- Data:

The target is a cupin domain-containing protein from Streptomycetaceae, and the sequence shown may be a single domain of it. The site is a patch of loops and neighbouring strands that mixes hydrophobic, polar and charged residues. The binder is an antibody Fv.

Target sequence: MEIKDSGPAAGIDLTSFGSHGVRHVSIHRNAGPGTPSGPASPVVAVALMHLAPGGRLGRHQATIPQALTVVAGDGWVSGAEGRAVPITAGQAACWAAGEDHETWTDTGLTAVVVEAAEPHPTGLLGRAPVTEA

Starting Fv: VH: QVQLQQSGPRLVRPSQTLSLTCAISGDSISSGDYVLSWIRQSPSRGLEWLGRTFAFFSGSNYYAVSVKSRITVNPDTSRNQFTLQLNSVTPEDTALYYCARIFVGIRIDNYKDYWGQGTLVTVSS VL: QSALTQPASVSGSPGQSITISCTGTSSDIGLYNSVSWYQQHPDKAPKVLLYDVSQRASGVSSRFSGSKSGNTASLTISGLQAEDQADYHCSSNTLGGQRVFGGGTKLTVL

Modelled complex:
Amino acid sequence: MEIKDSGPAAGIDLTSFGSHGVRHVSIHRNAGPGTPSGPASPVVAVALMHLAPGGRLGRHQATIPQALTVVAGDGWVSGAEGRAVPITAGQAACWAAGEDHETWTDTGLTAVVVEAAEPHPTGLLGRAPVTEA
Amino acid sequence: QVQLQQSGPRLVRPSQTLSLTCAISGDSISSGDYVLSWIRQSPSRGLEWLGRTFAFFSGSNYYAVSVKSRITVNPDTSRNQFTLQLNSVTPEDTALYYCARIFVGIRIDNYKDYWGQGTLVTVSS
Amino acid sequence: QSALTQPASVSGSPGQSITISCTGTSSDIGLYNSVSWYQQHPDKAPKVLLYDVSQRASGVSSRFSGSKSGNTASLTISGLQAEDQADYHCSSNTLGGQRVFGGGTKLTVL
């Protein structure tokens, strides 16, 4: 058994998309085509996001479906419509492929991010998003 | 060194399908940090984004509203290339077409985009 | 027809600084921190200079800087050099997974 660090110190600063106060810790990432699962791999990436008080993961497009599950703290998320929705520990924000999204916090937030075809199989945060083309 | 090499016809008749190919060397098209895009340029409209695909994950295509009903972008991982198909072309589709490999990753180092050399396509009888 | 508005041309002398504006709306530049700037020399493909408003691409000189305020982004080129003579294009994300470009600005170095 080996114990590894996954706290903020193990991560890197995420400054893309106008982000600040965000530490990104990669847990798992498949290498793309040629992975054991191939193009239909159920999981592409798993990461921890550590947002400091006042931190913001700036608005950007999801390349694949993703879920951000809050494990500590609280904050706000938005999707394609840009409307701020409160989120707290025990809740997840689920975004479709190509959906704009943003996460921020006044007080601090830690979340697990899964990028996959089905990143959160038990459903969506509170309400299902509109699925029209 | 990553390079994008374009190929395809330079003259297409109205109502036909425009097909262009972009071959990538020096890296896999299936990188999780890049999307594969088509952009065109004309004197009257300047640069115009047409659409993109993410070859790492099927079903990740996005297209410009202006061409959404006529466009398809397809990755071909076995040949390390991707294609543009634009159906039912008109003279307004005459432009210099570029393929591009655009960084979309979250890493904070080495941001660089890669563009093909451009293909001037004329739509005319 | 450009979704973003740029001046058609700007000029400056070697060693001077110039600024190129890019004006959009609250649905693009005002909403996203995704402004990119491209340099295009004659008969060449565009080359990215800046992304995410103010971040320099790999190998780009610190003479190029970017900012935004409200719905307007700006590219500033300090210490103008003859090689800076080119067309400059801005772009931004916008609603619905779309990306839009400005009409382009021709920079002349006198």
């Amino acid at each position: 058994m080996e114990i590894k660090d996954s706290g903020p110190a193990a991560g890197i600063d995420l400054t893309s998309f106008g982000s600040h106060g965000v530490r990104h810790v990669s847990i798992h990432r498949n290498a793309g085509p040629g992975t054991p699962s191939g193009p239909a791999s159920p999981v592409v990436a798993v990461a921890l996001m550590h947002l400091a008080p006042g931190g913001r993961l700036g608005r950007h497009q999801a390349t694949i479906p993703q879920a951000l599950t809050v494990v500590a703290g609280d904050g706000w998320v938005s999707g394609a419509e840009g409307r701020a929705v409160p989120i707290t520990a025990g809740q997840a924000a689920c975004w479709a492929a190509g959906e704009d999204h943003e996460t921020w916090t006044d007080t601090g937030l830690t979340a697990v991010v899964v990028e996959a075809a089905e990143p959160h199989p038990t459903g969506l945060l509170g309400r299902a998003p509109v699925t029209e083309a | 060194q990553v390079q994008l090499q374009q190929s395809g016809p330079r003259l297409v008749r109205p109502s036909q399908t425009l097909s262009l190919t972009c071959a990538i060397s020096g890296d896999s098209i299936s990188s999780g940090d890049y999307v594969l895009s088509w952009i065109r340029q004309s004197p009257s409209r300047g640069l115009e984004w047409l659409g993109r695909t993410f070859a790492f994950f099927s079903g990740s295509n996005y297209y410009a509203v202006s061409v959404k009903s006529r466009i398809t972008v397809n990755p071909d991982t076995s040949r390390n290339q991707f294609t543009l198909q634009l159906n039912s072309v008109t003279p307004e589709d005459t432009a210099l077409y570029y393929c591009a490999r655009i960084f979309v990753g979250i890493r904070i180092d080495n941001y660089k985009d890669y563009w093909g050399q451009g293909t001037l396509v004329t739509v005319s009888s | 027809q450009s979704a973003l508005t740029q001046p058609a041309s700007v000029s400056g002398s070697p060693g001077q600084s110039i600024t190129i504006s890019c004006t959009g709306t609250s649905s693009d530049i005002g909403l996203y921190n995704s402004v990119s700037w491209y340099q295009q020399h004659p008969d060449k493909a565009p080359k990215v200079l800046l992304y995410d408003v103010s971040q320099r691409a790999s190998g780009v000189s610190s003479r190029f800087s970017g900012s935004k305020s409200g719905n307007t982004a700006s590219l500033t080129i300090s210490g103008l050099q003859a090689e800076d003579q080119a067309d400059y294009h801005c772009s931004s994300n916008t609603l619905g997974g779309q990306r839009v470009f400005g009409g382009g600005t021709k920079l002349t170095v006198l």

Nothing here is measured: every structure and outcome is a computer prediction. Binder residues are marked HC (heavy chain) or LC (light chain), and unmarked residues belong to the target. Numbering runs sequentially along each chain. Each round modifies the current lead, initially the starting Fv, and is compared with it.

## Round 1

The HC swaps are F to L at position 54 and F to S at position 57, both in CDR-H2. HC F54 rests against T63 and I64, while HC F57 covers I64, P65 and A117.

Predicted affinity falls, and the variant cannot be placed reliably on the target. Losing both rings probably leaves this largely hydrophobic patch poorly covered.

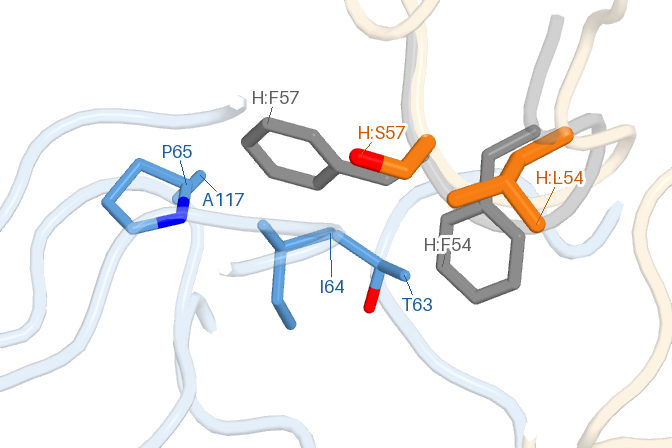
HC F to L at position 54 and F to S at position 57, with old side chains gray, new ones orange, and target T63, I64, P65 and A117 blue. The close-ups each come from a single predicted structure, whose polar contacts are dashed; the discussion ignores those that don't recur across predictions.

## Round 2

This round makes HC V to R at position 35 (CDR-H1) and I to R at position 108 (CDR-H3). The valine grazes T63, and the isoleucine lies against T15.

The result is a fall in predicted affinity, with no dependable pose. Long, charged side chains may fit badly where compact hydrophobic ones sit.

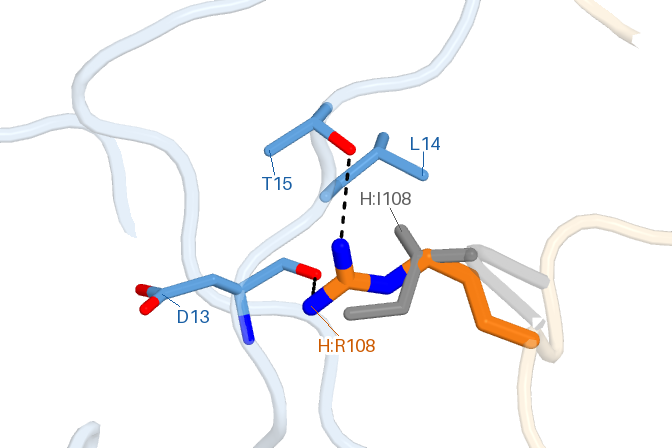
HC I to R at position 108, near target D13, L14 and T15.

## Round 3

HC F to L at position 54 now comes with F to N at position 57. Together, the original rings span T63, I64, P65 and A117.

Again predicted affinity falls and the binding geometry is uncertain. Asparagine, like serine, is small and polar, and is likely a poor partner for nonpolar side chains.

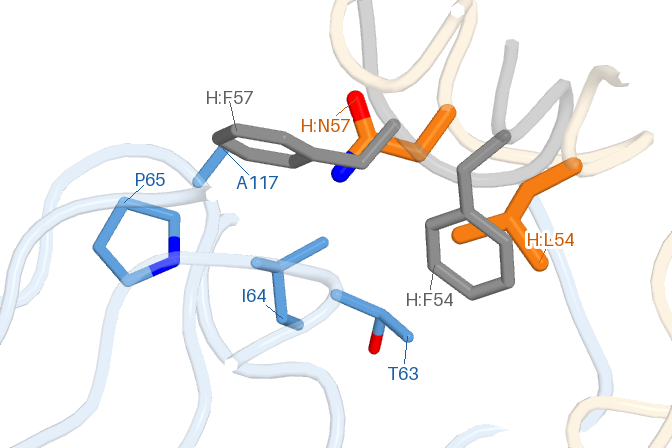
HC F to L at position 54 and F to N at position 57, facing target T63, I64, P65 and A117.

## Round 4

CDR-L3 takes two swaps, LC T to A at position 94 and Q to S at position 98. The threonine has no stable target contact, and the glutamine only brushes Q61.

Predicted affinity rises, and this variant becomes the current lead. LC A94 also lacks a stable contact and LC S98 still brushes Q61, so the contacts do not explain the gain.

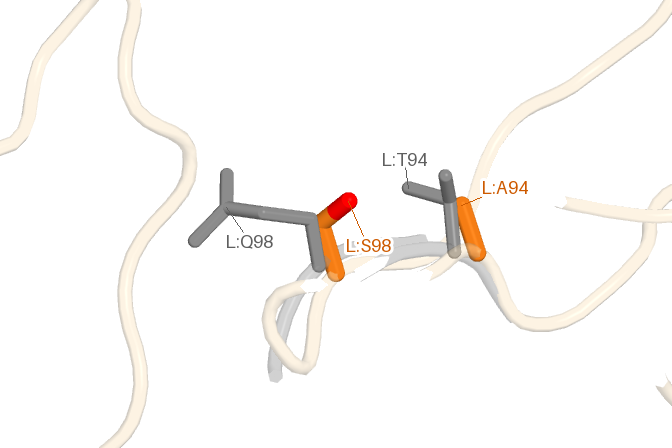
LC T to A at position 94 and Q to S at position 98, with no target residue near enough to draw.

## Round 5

- Work to be completed:
Please repeat the lines that run from the one holding "HC F to L at position 54 and F to N" to the last line of the material, both included, exactly and without pictures.

- Your response:
HC F to L at position 54 and F to N at position 57, facing target T63, I64, P65 and A117.

## Round 4

CDR-L3 takes two swaps, LC T to A at position 94 and Q to S at position 98. The threonine has no stable target contact, and the glutamine only brushes Q61.

Predicted affinity rises, and this variant becomes the current lead. LC A94 also lacks a stable contact and LC S98 still brushes Q61, so the contacts do not explain the gain.

LC T to A at position 94 and Q to S at position 98, with no target residue near enough to draw.

## Round 5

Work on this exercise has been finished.